Paradoxalement, cette relative fragilité économique est contrebalancée par un réel attrait des citoyens pour ces espaces. Le sentiment du territoire "qui va bien" est d’ailleurs plus fort dans les communes rurales (69 %) et villes moyennes (68 %) que dans villes de plus de 100 000 habitants (64 %) ou dans l’agglomération parisienne (61 %). C’est dans les zones rurales et les petites agglomérations de moins de 20 000 habitants qu’on retrouve la plus grande part d’habitants venus s’y installer par choix de cœur, sans lien avec la profession ou le lieu de naissance (30 %). 

Le Baromètre des Territoires confirme donc l’importance d’une action résolue en direction des territoires ruraux au service d’une croissance économique territoriale pérenne. 

En outre, c’est dans ces territoires que l’envie de déménager est la plus faible : elle ne concerne "que" 14 % des interrogés des communes rurales, soit bien moins que la moyenne nationale (19 %) et que dans les agglomérations (21 %) ou dans l’agglomération parisienne (29 %). 

Les origines de cet exode, ou de cette soif d’exode, sont multiples, mais d’abord liées au cadre de vie (51 % des citations). Cette motivation devance largement la mention des services publics (17 %), des transports en commun (12 %) ou d’internet (7 %). Et ce, alors même que seulement 45 % des sondés habitant en zones rurales bénéficieraient aujourd’hui d’un accès internet de bonne qualité. 

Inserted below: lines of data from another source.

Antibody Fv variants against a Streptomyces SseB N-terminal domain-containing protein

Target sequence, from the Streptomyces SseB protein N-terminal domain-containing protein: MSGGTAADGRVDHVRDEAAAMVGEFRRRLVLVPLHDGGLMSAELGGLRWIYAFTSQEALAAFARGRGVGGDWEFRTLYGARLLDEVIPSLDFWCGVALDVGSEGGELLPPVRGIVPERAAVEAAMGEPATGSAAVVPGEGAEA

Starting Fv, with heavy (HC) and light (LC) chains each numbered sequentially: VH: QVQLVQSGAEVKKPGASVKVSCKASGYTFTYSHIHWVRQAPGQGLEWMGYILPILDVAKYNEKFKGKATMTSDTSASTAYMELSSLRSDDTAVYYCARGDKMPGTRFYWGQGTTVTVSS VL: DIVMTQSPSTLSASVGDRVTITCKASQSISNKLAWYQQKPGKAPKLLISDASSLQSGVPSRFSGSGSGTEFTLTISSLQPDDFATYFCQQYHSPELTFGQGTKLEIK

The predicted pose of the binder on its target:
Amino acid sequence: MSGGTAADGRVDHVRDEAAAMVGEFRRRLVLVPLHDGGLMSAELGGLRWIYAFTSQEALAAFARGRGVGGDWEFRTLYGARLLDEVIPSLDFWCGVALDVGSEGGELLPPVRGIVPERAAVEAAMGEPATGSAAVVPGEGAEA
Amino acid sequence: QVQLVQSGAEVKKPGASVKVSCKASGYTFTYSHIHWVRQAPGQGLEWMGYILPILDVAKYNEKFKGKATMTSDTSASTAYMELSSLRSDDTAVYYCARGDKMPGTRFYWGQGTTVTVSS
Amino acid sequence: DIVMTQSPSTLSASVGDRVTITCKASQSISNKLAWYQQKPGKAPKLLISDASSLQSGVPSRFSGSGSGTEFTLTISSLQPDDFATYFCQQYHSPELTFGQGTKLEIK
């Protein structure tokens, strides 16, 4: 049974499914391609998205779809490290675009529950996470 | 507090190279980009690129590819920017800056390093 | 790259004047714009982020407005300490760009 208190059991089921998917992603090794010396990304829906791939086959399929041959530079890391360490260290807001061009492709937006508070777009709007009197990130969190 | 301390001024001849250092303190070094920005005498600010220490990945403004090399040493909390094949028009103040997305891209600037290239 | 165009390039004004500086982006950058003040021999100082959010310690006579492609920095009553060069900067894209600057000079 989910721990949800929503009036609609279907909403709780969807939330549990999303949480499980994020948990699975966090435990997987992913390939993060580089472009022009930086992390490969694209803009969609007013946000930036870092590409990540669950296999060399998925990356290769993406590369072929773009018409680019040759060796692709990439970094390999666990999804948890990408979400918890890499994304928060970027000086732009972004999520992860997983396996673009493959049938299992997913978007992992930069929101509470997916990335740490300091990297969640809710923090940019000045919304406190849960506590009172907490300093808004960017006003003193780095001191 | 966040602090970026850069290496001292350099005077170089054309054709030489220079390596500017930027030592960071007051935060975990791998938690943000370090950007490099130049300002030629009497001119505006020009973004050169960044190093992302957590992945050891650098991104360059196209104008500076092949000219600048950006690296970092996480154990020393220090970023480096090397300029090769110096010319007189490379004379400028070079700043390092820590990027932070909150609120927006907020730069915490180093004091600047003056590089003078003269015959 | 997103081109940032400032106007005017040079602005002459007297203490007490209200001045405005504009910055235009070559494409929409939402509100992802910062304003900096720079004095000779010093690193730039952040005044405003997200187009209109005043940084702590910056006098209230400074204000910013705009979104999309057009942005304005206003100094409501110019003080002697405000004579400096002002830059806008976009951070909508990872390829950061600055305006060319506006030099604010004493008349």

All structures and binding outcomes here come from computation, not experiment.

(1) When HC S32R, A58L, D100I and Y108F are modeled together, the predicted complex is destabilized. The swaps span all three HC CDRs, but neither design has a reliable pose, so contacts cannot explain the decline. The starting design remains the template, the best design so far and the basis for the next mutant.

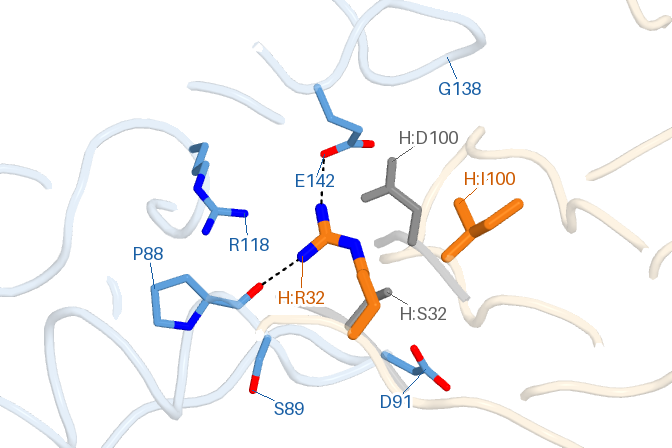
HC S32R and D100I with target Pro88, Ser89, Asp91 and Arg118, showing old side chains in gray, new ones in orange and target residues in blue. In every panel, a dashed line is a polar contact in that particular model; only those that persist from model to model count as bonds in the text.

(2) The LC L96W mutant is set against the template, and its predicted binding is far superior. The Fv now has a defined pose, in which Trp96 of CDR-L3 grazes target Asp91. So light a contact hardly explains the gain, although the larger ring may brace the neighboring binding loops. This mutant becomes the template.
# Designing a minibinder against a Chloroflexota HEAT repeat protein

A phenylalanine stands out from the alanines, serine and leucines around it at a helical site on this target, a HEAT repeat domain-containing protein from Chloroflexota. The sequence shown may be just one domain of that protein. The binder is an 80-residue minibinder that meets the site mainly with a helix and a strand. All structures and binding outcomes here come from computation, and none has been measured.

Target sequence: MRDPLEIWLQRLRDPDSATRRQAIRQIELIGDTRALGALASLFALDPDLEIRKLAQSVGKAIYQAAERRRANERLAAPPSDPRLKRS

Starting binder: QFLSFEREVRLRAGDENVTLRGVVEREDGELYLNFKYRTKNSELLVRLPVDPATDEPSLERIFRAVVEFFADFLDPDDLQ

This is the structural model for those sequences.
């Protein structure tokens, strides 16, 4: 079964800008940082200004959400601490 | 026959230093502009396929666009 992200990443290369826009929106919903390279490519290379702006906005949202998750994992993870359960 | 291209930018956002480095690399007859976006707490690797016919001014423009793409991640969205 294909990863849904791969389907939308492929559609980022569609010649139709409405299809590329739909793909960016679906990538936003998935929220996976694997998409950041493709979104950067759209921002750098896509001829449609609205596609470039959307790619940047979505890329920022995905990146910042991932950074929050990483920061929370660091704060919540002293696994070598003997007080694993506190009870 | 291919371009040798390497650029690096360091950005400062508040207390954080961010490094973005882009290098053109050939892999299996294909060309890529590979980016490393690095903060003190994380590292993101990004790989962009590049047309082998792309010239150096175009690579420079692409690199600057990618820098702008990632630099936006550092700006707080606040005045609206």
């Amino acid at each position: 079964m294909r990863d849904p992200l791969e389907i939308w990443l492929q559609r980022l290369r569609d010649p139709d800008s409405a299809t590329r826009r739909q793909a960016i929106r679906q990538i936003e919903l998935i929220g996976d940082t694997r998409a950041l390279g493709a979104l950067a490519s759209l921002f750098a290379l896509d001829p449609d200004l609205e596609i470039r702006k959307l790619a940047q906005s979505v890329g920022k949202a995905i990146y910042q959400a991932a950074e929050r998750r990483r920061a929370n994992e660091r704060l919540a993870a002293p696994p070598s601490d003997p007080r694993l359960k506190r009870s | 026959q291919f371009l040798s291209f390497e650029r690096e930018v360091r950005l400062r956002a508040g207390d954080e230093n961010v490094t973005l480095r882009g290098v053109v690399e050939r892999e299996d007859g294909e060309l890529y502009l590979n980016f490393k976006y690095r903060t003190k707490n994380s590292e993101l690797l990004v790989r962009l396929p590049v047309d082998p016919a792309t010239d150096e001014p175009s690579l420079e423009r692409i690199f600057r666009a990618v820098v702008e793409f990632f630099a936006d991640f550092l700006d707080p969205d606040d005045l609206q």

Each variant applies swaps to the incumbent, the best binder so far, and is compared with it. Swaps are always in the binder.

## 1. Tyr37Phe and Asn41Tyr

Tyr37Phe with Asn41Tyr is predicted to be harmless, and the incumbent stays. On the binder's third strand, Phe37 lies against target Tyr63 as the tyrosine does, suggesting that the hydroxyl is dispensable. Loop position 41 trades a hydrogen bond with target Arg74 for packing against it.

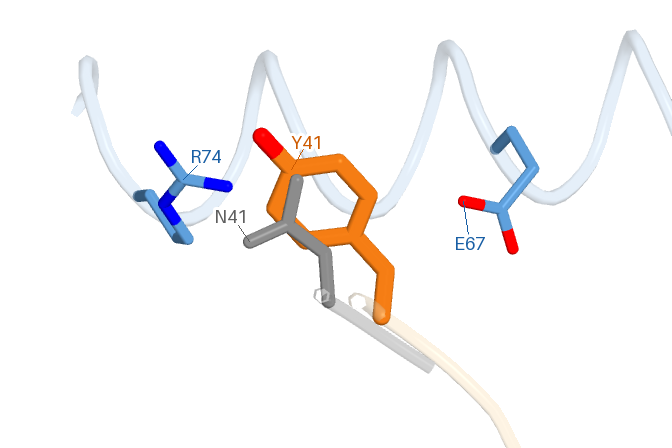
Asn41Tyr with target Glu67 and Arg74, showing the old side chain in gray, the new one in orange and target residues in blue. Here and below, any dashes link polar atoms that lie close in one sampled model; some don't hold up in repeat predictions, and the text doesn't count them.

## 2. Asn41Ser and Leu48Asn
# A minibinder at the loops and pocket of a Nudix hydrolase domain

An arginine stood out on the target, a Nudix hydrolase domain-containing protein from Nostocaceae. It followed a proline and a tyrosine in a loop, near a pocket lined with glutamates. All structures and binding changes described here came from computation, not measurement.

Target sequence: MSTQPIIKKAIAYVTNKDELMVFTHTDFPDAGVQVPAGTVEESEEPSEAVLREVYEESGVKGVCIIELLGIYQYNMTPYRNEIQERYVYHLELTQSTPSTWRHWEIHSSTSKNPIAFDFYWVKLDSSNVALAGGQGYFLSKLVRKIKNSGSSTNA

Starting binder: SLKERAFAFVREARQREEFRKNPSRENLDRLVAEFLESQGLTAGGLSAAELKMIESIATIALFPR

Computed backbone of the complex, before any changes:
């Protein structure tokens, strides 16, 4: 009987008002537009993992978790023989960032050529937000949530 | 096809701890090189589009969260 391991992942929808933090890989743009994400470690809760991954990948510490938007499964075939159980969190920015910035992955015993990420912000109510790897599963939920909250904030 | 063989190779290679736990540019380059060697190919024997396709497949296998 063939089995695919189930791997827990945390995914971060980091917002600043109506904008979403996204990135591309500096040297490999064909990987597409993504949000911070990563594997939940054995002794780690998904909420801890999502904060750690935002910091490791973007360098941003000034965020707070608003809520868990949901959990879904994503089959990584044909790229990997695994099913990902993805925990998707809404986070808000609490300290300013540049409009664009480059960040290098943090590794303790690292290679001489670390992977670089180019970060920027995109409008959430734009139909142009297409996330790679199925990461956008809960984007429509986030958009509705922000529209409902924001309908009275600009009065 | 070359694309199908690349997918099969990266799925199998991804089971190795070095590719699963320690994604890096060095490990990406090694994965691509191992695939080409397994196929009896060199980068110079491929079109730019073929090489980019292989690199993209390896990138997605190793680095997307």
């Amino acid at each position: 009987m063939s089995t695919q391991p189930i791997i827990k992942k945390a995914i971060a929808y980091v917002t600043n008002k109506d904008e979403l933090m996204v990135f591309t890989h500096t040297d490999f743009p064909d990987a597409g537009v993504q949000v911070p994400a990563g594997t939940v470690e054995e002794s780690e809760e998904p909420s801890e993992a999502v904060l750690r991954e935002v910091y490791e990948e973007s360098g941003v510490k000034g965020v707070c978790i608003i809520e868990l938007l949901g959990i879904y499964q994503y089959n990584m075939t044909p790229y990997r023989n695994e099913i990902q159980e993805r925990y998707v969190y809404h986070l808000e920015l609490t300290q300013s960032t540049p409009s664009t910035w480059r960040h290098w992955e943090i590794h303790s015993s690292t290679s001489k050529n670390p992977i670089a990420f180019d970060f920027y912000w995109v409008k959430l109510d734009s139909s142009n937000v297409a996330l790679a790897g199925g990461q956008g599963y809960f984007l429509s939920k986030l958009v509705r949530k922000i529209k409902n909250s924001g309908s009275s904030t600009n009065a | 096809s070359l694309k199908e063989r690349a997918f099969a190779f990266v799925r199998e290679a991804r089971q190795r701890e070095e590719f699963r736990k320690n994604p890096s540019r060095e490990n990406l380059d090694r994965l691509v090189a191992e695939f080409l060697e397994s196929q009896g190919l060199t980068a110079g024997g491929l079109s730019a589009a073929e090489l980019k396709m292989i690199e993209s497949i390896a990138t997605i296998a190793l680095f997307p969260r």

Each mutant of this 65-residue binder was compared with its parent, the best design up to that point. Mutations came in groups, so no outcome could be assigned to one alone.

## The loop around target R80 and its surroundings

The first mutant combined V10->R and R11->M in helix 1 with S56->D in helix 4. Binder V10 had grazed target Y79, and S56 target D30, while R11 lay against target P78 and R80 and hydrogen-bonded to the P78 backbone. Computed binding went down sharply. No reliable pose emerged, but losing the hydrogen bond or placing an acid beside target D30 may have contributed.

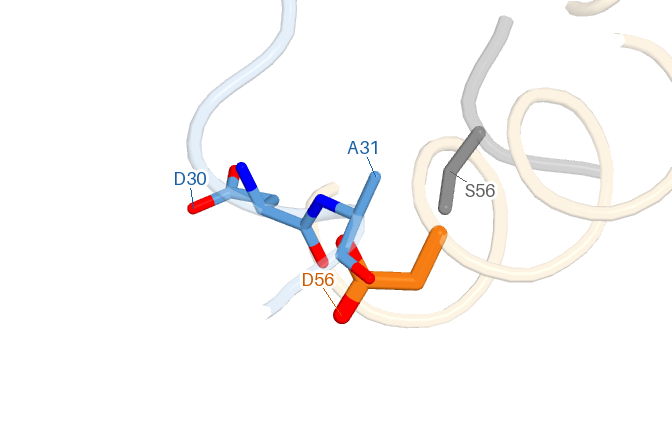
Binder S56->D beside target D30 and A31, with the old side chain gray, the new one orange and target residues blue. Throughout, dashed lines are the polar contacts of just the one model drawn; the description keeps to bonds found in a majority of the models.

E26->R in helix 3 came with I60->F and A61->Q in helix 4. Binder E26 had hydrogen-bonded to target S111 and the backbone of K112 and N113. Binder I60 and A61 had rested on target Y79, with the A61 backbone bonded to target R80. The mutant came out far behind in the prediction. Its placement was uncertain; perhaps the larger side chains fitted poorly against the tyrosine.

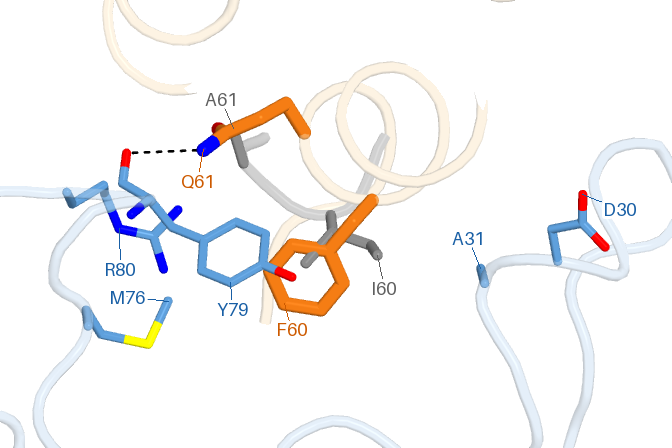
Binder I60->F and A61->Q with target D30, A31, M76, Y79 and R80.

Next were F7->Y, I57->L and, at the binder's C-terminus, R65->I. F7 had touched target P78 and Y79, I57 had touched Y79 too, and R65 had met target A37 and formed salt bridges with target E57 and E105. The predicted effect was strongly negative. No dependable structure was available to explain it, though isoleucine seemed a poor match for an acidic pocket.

Pour faire coïncider choix de raison et choix du cœur et éviter de nouvelles déceptions, le Baromètre des Territoires confirme donc l’importance d’une action résolue en direction des territoires ruraux au service d’une croissance économique territoriale pérenne. Ces résultats font ainsi largement écho à l’analyse dressée par le rapport Rééquilibrer le développement des territoires, qui préconise notamment  : 

  • une action résolue en faveur des villes moyennes, qui sont un point d’équilibre indispensable pour irriguer la ruralité ;
  • un investissement massif dans les infrastructures numériques, rendu encore plus indispensable pour éviter que ne se creusent encore les inégalités liées au télétravail ; 
  • une rénovation des mobilités ;
  • une action différenciée au profit des territoires épars, pour renforcer le tissu local des PME et des ETI.

Ce soutien au dynamisme économique est d’autant plus essentiel que les entreprises font partie, pour la majorité des Français, de la solution. Ainsi, pour 63 % de nos concitoyens, les entreprises ont la capacité de faire évoluer le monde dans lequel on vit. 

À l’aune des échéances électorales de 2022, la mise en lumière et la caractérisation des fractures sociales et territoriales qui abîment la France, permises par ce baromètre, sont précieuses. Les pouvoirs publics devront s’y atteler et, pour y remédier, une meilleure coopération entre les acteurs publics et privés sera indispensable.